2004 — 2009 |
Jiang, Yuhong |
R01Activity Code Description: To support a discrete, specified, circumscribed project to be performed by the named investigator(s) in an area representing his or her specific interest and competencies. |
Contextual Cueing and Implicit Learning
DESCRIPTION (provided by applicant): This proposal investigates a powerful form of implicit visual learning - contextual cueing (Chun & Jiang, 1998). Contextual cueing reflects the influence of attention by implicitly-learned visual context. In this task, subjects search for a "T" among "L"s. When the spatial layout formed by all items repeats occasionally, search is faster among the repeated displays than among the new ones, suggesting that the repeated context "cues" attention to the target position. Contextual cueing is (1) fast, acquired after 4-5 repetitions, (2) long-lasting, persisting for at least a week, and (3) implicit, requiring no conscious effort to learn. This proposal has four specific Aims. 1. Is contextual cueing automatic or attention-dependent? To find out, subjects will be asked to attend to a subset of items and ignore the others and learning of the ignored repetition will be measured. 2. Do subjects learn the global spatial layout formed by all items or do they learn the individual item locations? To this end, we will measure whether contextual cueing transfers to displays whose global context or local context is selectively disrupted. 3. What is the extent of individual variabilities in contextual cueing and what is the source of such variation?
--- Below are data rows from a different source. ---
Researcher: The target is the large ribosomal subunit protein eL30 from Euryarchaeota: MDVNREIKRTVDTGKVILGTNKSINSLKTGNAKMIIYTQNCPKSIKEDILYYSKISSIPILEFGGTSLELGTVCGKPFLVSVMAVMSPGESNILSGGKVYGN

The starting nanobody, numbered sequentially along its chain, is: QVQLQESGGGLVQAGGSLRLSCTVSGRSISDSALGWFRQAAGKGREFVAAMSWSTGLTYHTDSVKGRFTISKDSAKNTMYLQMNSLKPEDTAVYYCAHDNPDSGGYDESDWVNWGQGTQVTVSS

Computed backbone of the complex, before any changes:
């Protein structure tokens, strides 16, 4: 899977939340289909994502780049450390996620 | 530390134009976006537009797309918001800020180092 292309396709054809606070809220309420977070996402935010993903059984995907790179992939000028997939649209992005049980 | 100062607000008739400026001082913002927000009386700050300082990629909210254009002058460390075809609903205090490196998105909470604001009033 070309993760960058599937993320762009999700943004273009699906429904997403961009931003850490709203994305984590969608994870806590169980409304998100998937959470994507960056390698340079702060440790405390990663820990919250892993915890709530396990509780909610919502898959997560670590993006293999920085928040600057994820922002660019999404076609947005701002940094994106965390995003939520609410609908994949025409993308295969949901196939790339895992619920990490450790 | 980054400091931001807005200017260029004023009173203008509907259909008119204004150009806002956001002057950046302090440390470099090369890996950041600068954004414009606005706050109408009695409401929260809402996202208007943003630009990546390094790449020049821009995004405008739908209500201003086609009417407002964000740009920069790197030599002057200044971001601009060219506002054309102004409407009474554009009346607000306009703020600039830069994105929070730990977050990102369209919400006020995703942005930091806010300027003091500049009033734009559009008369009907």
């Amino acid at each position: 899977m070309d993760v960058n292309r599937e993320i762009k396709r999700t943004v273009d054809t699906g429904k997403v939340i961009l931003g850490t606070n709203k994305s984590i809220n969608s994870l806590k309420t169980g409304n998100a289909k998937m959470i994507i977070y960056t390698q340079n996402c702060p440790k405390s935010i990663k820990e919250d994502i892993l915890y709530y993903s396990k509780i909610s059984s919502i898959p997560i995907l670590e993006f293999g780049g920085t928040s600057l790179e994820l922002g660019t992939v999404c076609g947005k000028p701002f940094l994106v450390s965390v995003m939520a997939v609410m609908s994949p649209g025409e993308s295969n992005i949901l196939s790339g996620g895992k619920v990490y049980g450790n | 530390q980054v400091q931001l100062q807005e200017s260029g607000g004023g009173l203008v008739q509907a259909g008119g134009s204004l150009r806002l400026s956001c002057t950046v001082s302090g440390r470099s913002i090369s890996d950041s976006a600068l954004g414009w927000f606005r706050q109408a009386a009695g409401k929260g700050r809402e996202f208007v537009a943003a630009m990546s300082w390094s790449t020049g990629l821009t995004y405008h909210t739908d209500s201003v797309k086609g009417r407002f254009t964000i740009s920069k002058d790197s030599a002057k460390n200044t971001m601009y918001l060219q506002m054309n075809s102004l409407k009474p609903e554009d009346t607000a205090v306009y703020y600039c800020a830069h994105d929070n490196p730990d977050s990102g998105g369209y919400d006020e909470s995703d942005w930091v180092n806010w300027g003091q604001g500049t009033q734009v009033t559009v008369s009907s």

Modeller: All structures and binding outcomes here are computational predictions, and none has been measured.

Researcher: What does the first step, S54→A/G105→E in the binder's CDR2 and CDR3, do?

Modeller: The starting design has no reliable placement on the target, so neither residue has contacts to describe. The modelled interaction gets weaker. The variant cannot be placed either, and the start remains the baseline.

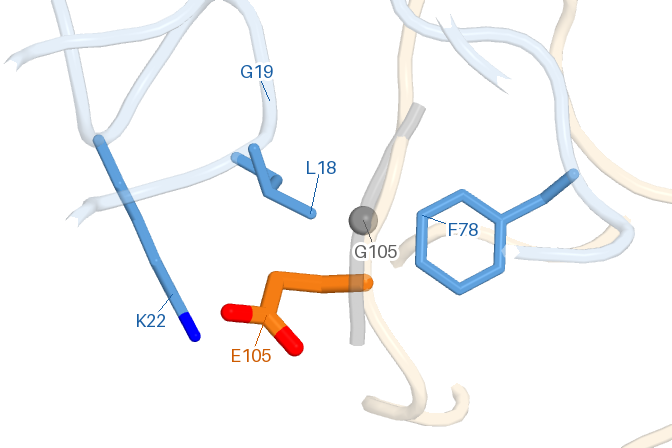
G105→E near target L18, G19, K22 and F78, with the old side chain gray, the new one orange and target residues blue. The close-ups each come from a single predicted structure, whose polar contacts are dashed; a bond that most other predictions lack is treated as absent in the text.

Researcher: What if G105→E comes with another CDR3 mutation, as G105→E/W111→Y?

We will measure the correlation between an individual's cueing effect and other cognitive abilities, such as digit-span, visual short-term memory capacity, and central executive function. 4. Do common brain regions underlie encoding display repetitions and learning of a consistent association? Here, we will use fMRI to measure brain regions important for repetition processing and those for associative learning. This proposal has direct health implications because unlike explicit learning and memory, implicit learning is largely preserved in many patient groups, in people with low IQ, and in small children and older adults. Contextual cueing is a powerful form of implicit learning. Understanding its cognitive and neural mechanisms is the first step toward understanding this ability in normal adults as well as in those whose explicit learning and memory mechanisms are impaired.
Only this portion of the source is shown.